▶ Instructions to follow: Start at the line in the entries below that contains "All structures and changes", stop at the line that contains "Binder Ile11 to", and output exactly the lines in that span, both ends included.

= = = = = = =

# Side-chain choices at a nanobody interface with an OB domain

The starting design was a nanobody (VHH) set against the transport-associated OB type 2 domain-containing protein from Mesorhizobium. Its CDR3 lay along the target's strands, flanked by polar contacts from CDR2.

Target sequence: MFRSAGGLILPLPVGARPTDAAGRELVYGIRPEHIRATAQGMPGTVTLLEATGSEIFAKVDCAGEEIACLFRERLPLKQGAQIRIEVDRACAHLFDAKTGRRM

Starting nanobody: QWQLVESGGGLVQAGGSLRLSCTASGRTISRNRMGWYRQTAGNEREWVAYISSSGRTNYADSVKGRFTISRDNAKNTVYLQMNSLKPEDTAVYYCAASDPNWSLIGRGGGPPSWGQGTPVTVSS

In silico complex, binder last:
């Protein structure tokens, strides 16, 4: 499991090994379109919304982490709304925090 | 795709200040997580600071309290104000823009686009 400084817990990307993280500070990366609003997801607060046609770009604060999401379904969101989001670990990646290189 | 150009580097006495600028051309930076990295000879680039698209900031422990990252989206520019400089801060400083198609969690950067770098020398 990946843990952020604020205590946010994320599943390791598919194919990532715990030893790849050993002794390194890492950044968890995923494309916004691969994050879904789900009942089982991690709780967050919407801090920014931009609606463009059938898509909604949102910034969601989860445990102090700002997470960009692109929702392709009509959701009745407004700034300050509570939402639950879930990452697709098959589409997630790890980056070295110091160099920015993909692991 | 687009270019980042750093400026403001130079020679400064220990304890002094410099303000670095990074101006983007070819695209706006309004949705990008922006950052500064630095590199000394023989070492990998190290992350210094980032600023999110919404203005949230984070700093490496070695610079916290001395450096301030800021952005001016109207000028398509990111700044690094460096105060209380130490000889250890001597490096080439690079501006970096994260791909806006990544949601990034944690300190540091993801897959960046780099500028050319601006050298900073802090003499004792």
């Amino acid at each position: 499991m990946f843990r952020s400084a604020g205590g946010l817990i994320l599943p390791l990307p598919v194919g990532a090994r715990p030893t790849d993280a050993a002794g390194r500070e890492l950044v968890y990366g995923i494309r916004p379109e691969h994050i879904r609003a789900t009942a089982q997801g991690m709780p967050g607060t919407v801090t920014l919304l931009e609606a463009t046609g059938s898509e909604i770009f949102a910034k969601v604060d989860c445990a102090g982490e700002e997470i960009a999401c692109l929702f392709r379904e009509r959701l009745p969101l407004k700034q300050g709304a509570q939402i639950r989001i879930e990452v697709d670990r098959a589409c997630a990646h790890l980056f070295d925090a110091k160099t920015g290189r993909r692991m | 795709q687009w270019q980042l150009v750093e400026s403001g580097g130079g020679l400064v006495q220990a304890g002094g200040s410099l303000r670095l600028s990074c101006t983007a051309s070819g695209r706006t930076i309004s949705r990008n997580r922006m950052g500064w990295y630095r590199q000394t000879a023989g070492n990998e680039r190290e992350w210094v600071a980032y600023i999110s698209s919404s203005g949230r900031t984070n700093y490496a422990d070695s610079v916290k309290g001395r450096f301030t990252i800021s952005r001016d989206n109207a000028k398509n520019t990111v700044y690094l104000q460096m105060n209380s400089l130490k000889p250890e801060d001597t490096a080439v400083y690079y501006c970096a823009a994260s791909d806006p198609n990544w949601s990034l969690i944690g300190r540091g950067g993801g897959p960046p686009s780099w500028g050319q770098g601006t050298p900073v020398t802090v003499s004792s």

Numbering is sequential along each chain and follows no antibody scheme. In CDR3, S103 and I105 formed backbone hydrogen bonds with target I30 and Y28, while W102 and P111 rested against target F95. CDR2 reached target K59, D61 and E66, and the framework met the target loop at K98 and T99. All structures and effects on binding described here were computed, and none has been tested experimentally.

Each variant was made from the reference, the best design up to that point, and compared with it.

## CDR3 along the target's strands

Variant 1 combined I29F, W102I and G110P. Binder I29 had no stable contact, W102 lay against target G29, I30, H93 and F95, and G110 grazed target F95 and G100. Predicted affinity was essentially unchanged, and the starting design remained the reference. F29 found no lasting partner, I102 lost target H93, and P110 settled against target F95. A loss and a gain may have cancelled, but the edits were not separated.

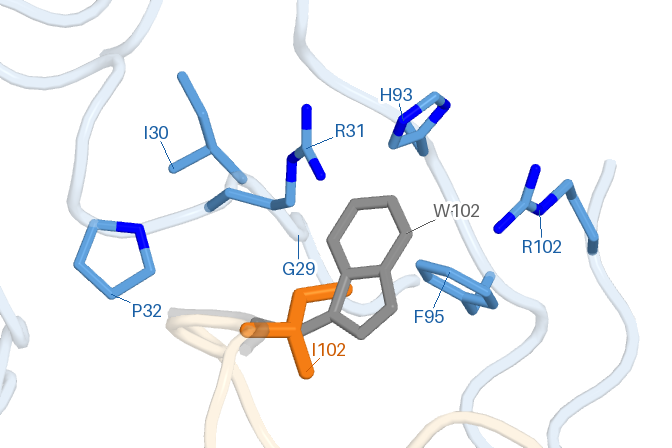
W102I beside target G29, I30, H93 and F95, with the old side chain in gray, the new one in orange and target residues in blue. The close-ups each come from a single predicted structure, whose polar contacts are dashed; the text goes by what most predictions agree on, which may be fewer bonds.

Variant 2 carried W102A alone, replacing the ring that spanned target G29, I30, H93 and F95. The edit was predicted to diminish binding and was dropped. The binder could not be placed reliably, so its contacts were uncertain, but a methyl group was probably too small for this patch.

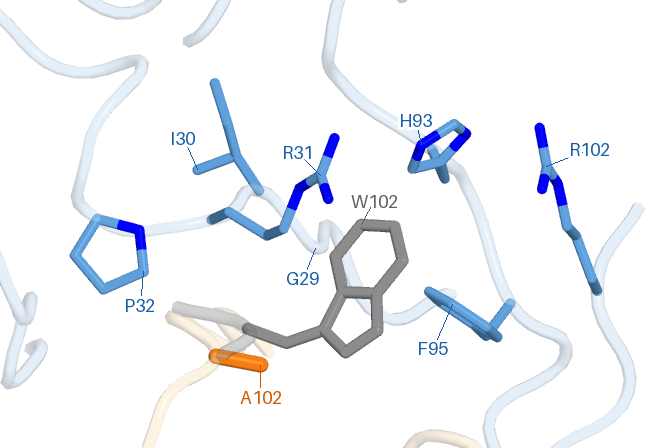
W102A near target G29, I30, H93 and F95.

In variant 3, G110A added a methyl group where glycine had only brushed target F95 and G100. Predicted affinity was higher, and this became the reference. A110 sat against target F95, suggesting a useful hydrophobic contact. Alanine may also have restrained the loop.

= = = = = = =

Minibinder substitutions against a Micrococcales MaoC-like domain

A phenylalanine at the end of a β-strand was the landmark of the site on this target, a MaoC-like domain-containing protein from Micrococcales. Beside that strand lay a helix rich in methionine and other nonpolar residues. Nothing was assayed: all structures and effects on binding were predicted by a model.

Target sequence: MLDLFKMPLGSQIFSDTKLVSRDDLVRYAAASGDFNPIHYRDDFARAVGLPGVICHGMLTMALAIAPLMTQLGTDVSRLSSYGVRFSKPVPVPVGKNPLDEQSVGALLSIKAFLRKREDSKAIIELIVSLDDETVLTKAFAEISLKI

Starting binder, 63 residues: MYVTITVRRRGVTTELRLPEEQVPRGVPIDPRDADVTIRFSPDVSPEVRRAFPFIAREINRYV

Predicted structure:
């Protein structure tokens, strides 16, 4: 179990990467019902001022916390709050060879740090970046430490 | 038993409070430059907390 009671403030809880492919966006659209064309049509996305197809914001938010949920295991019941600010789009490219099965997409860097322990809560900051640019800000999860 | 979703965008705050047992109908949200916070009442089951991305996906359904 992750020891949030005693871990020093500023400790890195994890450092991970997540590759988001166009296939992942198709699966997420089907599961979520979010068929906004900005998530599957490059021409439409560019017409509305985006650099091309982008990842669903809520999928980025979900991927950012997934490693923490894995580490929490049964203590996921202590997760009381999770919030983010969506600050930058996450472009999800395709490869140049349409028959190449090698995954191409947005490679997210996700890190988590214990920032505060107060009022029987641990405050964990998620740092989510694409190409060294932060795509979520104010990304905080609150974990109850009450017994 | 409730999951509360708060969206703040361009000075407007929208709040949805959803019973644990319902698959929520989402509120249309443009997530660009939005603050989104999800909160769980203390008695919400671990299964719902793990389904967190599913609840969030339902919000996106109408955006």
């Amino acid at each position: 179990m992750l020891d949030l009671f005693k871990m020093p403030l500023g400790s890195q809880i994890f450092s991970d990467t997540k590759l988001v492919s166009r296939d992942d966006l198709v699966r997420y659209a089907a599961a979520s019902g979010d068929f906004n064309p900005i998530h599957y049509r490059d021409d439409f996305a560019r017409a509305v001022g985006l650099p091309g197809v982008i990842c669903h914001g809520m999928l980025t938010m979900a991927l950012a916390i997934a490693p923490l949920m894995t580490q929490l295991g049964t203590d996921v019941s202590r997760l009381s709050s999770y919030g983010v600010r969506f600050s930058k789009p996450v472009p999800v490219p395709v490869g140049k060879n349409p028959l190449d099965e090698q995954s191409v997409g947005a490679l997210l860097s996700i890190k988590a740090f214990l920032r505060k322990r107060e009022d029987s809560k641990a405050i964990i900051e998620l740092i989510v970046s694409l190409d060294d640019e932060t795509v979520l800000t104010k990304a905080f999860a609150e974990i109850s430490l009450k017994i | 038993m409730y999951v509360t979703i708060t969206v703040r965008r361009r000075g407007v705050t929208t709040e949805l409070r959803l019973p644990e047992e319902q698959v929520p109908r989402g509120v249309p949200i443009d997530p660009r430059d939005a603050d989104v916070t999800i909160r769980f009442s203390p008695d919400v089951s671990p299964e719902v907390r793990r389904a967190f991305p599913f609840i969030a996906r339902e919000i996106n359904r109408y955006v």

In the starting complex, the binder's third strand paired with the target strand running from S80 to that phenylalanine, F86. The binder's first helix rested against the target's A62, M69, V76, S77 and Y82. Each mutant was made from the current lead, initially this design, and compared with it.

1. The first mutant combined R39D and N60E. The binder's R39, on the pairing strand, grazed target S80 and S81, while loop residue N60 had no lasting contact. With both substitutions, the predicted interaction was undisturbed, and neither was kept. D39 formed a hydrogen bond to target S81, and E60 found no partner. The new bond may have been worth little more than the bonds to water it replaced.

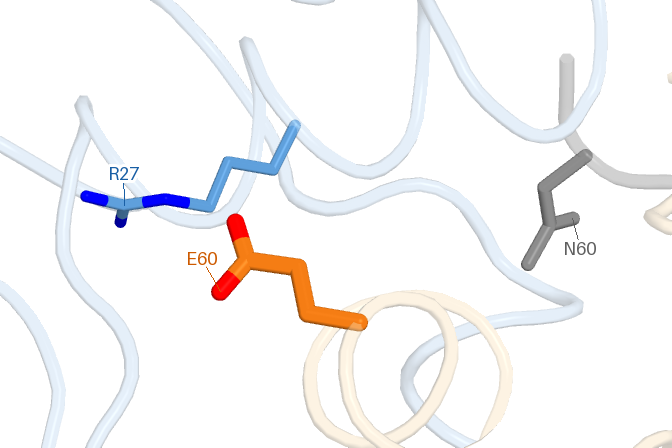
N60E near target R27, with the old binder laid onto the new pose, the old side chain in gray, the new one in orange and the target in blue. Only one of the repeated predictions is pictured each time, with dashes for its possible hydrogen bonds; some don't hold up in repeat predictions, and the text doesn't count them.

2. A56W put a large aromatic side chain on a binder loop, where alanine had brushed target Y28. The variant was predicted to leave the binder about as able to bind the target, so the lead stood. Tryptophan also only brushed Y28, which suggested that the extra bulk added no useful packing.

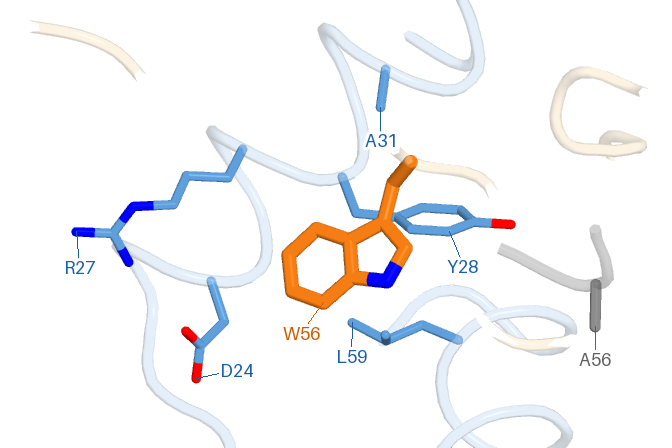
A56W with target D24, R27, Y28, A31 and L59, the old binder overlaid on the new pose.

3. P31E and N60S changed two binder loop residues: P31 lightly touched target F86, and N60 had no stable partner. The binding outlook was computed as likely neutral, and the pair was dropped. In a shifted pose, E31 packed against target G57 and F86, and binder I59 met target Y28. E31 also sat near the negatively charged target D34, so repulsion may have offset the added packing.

= = = = = = =

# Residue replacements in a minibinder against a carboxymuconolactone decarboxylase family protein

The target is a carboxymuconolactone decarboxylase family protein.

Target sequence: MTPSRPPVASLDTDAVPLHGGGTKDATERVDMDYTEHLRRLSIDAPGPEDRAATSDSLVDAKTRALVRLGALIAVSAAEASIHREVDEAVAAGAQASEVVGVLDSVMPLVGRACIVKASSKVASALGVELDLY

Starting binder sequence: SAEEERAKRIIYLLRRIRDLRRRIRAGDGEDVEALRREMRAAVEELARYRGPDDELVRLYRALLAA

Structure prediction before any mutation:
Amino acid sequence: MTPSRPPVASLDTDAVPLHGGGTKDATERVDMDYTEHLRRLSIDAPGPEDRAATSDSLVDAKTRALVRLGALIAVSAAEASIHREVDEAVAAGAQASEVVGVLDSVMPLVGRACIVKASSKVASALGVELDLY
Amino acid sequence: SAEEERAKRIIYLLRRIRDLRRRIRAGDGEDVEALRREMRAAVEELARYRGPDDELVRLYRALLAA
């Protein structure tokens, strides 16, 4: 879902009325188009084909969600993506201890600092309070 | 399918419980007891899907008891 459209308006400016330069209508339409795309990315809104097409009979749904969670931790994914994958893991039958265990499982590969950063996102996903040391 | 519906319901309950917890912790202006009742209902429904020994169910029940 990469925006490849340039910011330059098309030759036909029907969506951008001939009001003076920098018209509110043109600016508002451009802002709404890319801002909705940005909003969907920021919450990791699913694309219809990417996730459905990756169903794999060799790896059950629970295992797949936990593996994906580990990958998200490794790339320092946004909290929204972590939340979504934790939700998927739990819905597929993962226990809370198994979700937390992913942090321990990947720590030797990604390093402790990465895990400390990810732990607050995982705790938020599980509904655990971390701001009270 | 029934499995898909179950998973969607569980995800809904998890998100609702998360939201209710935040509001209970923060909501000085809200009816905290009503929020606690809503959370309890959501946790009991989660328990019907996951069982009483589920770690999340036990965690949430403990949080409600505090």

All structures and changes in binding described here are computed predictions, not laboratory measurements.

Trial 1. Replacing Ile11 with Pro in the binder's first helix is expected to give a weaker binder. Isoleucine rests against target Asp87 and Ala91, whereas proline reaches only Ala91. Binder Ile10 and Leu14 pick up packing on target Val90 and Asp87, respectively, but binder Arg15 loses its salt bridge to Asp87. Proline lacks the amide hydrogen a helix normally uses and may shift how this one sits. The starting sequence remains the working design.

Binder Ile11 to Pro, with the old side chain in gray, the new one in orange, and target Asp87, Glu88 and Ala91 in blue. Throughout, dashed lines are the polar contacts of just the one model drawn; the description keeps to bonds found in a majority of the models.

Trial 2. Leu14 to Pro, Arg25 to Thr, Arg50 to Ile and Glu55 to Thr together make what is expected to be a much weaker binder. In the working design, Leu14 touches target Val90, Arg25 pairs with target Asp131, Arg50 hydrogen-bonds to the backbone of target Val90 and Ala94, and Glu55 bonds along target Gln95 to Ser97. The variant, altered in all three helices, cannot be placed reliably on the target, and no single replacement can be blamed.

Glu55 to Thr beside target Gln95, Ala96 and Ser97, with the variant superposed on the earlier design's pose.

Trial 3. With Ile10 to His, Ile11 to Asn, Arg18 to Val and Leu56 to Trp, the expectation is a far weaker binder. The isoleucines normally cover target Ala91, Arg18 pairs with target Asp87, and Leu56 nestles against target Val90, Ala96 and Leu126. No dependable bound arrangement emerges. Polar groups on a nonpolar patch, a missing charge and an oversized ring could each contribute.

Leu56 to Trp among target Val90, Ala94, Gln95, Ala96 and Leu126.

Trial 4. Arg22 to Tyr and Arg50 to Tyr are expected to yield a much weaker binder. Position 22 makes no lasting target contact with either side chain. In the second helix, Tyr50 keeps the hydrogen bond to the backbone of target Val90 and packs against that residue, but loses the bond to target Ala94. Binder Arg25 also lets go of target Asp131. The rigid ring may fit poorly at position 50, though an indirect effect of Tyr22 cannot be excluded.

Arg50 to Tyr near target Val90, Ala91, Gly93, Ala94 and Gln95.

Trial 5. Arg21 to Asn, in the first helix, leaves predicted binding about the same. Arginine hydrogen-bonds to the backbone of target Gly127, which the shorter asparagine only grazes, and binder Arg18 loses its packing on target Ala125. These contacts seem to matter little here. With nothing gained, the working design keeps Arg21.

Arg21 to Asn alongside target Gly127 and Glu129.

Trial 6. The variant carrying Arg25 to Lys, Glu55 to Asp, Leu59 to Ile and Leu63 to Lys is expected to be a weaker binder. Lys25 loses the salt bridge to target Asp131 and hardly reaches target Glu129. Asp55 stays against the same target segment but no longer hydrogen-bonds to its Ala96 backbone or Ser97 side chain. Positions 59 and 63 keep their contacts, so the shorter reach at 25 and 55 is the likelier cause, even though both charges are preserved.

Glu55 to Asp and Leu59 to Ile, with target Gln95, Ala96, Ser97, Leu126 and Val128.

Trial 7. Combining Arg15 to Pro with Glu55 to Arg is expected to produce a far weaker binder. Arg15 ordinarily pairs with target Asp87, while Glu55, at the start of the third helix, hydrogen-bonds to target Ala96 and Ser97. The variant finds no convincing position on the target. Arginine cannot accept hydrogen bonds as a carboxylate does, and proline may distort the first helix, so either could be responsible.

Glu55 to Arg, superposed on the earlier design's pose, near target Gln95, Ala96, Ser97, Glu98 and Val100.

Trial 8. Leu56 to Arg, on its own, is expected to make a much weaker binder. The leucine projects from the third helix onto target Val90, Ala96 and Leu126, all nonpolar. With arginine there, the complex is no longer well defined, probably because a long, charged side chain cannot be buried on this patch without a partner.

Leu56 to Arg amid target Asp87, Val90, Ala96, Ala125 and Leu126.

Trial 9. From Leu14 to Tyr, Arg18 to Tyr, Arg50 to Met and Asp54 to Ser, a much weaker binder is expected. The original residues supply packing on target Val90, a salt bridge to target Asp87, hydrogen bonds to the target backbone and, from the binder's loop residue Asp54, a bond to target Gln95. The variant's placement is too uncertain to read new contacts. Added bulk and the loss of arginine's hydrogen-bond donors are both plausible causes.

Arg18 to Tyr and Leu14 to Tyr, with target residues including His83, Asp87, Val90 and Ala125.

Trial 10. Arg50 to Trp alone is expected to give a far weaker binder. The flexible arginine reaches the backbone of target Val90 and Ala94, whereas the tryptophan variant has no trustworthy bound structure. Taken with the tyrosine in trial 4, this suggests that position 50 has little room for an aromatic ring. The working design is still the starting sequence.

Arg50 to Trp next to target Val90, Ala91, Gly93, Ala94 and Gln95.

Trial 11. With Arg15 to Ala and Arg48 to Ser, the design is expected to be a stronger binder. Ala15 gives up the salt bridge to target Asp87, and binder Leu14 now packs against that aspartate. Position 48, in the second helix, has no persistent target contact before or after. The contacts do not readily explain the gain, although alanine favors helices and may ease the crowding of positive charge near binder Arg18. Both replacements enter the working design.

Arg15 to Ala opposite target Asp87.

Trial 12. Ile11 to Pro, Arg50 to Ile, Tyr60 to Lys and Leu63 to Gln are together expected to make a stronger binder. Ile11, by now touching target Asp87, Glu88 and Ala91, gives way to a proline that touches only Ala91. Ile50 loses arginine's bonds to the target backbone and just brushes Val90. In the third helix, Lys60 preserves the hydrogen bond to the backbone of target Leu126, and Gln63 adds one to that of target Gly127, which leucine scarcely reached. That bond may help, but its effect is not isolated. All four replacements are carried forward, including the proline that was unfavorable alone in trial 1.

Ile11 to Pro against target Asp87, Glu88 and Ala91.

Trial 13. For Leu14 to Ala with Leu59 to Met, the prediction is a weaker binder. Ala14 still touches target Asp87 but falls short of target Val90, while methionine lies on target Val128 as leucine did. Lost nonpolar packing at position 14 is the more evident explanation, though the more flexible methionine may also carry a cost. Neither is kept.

= = = = = = =

▶ Exercise result:
All structures and changes in binding described here are computed predictions, not laboratory measurements.

Trial 1. Replacing Ile11 with Pro in the binder's first helix is expected to give a weaker binder. Isoleucine rests against target Asp87 and Ala91, whereas proline reaches only Ala91. Binder Ile10 and Leu14 pick up packing on target Val90 and Asp87, respectively, but binder Arg15 loses its salt bridge to Asp87. Proline lacks the amide hydrogen a helix normally uses and may shift how this one sits. The starting sequence remains the working design.

Binder Ile11 to Pro, with the old side chain in gray, the new one in orange, and target Asp87, Glu88 and Ala91 in blue. Throughout, dashed lines are the polar contacts of just the one model drawn; the description keeps to bonds found in a majority of the models.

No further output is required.